**TASK TO COMPLETE**
Your response should be every line of the data, written out exactly.

Records drawn from a dataset
#####

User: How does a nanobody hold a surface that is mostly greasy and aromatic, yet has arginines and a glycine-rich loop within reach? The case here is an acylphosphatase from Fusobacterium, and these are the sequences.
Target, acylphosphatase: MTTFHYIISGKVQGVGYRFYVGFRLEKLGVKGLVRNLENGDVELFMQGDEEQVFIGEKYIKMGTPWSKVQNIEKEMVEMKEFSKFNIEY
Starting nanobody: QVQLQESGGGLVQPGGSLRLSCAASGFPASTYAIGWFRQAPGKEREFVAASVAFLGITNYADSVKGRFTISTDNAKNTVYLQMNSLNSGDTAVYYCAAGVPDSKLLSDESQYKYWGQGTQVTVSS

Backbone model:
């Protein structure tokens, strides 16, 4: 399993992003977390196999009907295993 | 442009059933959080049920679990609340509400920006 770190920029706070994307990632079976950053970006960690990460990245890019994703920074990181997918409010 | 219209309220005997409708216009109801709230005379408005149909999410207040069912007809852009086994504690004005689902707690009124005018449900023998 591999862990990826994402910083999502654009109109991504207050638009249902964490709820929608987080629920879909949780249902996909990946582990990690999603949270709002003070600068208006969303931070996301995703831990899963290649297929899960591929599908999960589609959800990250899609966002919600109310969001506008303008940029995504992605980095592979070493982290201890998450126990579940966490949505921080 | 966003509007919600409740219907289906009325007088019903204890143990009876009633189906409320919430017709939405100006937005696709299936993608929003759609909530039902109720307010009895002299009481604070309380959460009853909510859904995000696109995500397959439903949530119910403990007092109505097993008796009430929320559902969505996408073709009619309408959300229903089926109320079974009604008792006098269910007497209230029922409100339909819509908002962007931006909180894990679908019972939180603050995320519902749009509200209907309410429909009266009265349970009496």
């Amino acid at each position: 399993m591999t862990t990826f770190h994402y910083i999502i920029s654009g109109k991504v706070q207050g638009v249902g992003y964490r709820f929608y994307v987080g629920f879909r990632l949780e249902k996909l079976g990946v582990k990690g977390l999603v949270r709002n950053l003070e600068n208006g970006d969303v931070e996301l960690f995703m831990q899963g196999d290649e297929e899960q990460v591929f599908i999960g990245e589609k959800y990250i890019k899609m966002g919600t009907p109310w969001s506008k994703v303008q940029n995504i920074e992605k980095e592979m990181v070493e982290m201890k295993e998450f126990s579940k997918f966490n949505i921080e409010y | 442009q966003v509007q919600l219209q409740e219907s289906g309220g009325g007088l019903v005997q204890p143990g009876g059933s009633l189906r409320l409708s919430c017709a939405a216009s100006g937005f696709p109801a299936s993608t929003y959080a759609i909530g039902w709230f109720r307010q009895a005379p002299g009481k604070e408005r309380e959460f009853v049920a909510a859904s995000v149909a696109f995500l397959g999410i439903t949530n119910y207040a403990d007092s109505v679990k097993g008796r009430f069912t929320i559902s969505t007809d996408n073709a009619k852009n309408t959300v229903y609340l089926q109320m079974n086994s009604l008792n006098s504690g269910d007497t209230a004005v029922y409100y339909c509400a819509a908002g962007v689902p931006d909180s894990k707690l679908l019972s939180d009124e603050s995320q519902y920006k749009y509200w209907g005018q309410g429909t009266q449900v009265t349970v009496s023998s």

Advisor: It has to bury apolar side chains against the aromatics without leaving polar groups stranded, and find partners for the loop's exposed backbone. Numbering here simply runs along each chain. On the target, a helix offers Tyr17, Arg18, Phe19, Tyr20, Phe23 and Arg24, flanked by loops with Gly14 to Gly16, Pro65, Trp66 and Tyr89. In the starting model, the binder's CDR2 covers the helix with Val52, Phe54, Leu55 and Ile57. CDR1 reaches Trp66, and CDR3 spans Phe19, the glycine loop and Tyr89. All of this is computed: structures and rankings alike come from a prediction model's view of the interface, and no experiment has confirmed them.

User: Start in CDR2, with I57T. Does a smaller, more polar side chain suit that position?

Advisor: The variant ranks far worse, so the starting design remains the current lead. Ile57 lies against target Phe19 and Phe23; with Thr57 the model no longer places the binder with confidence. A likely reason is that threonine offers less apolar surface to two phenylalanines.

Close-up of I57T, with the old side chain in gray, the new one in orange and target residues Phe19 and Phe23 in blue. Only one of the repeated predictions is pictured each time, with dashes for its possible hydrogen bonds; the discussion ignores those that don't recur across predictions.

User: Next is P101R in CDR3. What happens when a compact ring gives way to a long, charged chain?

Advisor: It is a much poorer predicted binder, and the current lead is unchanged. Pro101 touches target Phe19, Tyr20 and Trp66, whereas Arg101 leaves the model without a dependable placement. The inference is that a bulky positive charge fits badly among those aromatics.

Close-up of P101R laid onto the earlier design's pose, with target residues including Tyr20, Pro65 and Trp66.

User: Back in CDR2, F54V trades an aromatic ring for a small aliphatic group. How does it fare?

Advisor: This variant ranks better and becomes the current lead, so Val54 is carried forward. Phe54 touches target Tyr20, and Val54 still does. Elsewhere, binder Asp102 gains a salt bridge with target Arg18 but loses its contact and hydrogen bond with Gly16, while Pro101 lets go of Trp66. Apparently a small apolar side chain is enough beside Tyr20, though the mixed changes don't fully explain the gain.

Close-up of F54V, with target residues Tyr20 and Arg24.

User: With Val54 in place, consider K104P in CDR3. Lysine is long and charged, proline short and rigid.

#####

**ANSWER SECTION**
User: How does a nanobody hold a surface that is mostly greasy and aromatic, yet has arginines and a glycine-rich loop within reach? The case here is an acylphosphatase from Fusobacterium, and these are the sequences.
Target, acylphosphatase: MTTFHYIISGKVQGVGYRFYVGFRLEKLGVKGLVRNLENGDVELFMQGDEEQVFIGEKYIKMGTPWSKVQNIEKEMVEMKEFSKFNIEY
Starting nanobody: QVQLQESGGGLVQPGGSLRLSCAASGFPASTYAIGWFRQAPGKEREFVAASVAFLGITNYADSVKGRFTISTDNAKNTVYLQMNSLNSGDTAVYYCAAGVPDSKLLSDESQYKYWGQGTQVTVSS

Backbone model:
């Protein structure tokens, strides 16, 4: 399993992003977390196999009907295993 | 442009059933959080049920679990609340509400920006 770190920029706070994307990632079976950053970006960690990460990245890019994703920074990181997918409010 | 219209309220005997409708216009109801709230005379408005149909999410207040069912007809852009086994504690004005689902707690009124005018449900023998 591999862990990826994402910083999502654009109109991504207050638009249902964490709820929608987080629920879909949780249902996909990946582990990690999603949270709002003070600068208006969303931070996301995703831990899963290649297929899960591929599908999960589609959800990250899609966002919600109310969001506008303008940029995504992605980095592979070493982290201890998450126990579940966490949505921080 | 966003509007919600409740219907289906009325007088019903204890143990009876009633189906409320919430017709939405100006937005696709299936993608929003759609909530039902109720307010009895002299009481604070309380959460009853909510859904995000696109995500397959439903949530119910403990007092109505097993008796009430929320559902969505996408073709009619309408959300229903089926109320079974009604008792006098269910007497209230029922409100339909819509908002962007931006909180894990679908019972939180603050995320519902749009509200209907309410429909009266009265349970009496």
């Amino acid at each position: 399993m591999t862990t990826f770190h994402y910083i999502i920029s654009g109109k991504v706070q207050g638009v249902g992003y964490r709820f929608y994307v987080g629920f879909r990632l949780e249902k996909l079976g990946v582990k990690g977390l999603v949270r709002n950053l003070e600068n208006g970006d969303v931070e996301l960690f995703m831990q899963g196999d290649e297929e899960q990460v591929f599908i999960g990245e589609k959800y990250i890019k899609m966002g919600t009907p109310w969001s506008k994703v303008q940029n995504i920074e992605k980095e592979m990181v070493e982290m201890k295993e998450f126990s579940k997918f966490n949505i921080e409010y | 442009q966003v509007q919600l219209q409740e219907s289906g309220g009325g007088l019903v005997q204890p143990g009876g059933s009633l189906r409320l409708s919430c017709a939405a216009s100006g937005f696709p109801a299936s993608t929003y959080a759609i909530g039902w709230f109720r307010q009895a005379p002299g009481k604070e408005r309380e959460f009853v049920a909510a859904s995000v149909a696109f995500l397959g999410i439903t949530n119910y207040a403990d007092s109505v679990k097993g008796r009430f069912t929320i559902s969505t007809d996408n073709a009619k852009n309408t959300v229903y609340l089926q109320m079974n086994s009604l008792n006098s504690g269910d007497t209230a004005v029922y409100y339909c509400a819509a908002g962007v689902p931006d909180s894990k707690l679908l019972s939180d009124e603050s995320q519902y920006k749009y509200w209907g005018q309410g429909t009266q449900v009265t349970v009496s023998s």

Advisor: It has to bury apolar side chains against the aromatics without leaving polar groups stranded, and find partners for the loop's exposed backbone. Numbering here simply runs along each chain. On the target, a helix offers Tyr17, Arg18, Phe19, Tyr20, Phe23 and Arg24, flanked by loops with Gly14 to Gly16, Pro65, Trp66 and Tyr89. In the starting model, the binder's CDR2 covers the helix with Val52, Phe54, Leu55 and Ile57. CDR1 reaches Trp66, and CDR3 spans Phe19, the glycine loop and Tyr89. All of this is computed: structures and rankings alike come from a prediction model's view of the interface, and no experiment has confirmed them.

User: Start in CDR2, with I57T. Does a smaller, more polar side chain suit that position?

Advisor: The variant ranks far worse, so the starting design remains the current lead. Ile57 lies against target Phe19 and Phe23; with Thr57 the model no longer places the binder with confidence. A likely reason is that threonine offers less apolar surface to two phenylalanines.

Close-up of I57T, with the old side chain in gray, the new one in orange and target residues Phe19 and Phe23 in blue. Only one of the repeated predictions is pictured each time, with dashes for its possible hydrogen bonds; the discussion ignores those that don't recur across predictions.

User: Next is P101R in CDR3. What happens when a compact ring gives way to a long, charged chain?

Advisor: It is a much poorer predicted binder, and the current lead is unchanged. Pro101 touches target Phe19, Tyr20 and Trp66, whereas Arg101 leaves the model without a dependable placement. The inference is that a bulky positive charge fits badly among those aromatics.

Close-up of P101R laid onto the earlier design's pose, with target residues including Tyr20, Pro65 and Trp66.

User: Back in CDR2, F54V trades an aromatic ring for a small aliphatic group. How does it fare?

Advisor: This variant ranks better and becomes the current lead, so Val54 is carried forward. Phe54 touches target Tyr20, and Val54 still does. Elsewhere, binder Asp102 gains a salt bridge with target Arg18 but loses its contact and hydrogen bond with Gly16, while Pro101 lets go of Trp66. Apparently a small apolar side chain is enough beside Tyr20, though the mixed changes don't fully explain the gain.

Close-up of F54V, with target residues Tyr20 and Arg24.

User: With Val54 in place, consider K104P in CDR3. Lysine is long and charged, proline short and rigid.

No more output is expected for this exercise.